> _Data extracted from a collection_

┌────────

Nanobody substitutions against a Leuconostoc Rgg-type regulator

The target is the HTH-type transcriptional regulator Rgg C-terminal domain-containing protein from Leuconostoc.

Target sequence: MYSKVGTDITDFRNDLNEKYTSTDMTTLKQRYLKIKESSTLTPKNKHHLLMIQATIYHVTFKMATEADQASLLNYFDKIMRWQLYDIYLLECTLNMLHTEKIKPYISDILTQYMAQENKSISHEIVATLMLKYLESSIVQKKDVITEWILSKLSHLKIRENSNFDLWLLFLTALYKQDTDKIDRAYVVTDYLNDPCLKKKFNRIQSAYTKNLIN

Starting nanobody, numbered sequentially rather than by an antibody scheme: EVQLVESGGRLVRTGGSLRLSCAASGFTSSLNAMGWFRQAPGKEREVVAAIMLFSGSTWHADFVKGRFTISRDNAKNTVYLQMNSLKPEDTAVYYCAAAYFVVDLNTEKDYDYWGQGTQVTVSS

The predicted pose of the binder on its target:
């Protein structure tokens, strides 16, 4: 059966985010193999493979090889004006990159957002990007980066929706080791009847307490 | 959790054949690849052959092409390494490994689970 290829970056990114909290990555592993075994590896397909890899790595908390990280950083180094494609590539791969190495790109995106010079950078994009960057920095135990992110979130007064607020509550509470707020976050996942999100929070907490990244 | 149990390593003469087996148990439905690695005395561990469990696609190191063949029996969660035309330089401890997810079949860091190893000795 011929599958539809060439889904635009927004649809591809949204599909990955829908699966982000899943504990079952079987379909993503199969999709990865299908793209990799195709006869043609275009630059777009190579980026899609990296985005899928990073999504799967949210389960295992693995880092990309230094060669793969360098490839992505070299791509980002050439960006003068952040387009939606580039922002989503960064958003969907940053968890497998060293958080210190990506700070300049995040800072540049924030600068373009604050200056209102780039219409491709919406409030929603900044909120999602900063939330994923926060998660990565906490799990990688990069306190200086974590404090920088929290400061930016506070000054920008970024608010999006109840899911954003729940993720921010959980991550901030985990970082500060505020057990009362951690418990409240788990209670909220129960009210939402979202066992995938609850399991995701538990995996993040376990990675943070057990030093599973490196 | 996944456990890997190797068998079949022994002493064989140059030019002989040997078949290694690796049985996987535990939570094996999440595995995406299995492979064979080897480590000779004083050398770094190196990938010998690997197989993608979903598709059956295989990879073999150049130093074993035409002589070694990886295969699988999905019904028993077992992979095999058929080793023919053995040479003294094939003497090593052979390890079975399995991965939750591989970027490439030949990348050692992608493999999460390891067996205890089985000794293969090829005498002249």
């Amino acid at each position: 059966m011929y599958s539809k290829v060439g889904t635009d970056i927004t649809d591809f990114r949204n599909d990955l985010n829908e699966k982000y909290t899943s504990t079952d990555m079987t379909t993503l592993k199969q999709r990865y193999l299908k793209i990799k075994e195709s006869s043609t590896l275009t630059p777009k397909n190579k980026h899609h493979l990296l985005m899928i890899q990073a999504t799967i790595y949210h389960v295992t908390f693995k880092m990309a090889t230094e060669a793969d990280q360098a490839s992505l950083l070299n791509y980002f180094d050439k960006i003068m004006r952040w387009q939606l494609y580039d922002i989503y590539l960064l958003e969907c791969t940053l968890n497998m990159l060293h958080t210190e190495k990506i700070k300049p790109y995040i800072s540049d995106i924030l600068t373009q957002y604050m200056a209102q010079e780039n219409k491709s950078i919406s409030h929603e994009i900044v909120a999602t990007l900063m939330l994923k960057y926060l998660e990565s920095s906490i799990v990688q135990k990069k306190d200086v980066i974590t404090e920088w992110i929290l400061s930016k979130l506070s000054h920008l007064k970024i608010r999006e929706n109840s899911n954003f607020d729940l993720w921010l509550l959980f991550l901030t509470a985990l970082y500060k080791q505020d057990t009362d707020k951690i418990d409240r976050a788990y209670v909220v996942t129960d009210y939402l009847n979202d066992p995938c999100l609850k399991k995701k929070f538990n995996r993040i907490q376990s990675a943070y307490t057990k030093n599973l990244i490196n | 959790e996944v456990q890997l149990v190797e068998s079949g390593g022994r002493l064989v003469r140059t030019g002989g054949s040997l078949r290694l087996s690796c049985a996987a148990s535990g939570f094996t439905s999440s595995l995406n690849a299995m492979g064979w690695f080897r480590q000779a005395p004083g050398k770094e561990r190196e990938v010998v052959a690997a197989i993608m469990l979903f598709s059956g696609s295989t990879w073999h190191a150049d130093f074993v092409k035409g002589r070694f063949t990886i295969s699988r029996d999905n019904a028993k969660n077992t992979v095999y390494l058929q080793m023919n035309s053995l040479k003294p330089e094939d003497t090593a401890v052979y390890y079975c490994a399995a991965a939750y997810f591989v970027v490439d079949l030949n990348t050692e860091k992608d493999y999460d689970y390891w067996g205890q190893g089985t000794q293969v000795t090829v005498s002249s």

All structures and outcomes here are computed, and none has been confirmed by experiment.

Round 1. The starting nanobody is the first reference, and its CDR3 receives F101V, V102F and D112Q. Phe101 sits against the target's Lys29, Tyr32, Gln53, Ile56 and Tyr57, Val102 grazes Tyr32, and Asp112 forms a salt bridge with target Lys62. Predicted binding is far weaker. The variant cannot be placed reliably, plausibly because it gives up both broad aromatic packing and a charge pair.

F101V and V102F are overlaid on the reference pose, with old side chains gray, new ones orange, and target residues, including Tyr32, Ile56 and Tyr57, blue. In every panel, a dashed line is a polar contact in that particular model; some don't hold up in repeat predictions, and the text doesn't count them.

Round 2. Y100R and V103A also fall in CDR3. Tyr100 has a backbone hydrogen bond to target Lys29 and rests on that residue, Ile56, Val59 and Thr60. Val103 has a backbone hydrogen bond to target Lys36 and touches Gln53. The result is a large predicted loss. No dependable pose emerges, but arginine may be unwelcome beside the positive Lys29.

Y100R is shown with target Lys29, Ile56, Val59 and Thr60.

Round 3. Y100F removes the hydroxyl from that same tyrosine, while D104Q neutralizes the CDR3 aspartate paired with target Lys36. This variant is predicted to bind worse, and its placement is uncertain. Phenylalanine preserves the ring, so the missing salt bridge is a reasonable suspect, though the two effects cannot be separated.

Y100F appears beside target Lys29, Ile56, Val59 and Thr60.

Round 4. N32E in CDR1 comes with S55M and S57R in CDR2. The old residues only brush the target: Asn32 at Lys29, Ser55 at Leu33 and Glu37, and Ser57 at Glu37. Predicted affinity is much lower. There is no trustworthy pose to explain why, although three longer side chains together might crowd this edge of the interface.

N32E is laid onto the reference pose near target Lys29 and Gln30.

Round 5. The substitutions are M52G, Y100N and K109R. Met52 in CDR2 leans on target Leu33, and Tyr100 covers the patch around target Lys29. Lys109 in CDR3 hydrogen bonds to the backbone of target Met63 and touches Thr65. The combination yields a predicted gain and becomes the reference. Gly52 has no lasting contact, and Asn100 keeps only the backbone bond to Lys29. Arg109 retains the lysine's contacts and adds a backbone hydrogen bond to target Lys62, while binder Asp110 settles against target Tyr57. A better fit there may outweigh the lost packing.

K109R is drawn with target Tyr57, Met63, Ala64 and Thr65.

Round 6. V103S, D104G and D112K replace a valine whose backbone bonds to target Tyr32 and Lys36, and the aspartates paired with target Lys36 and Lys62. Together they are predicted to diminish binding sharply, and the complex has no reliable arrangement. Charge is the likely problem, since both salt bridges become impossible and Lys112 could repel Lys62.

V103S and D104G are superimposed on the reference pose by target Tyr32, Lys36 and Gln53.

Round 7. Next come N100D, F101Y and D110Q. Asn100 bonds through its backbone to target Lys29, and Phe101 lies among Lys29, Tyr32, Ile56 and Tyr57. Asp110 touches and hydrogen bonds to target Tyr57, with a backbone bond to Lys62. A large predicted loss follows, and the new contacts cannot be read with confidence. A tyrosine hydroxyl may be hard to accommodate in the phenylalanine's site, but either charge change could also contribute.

└────────

> _What the exercise asks_
Which lines above run from the one containing "Starting nanobody, numbered" down to the one containing "The predicted pose"? Repeat exactly those, both ends included, and nothing else.

> _Response for this exercise_
Starting nanobody, numbered sequentially rather than by an antibody scheme: EVQLVESGGRLVRTGGSLRLSCAASGFTSSLNAMGWFRQAPGKEREVVAAIMLFSGSTWHADFVKGRFTISRDNAKNTVYLQMNSLKPEDTAVYYCAAAYFVVDLNTEKDYDYWGQGTQVTVSS

The predicted pose of the binder on its target:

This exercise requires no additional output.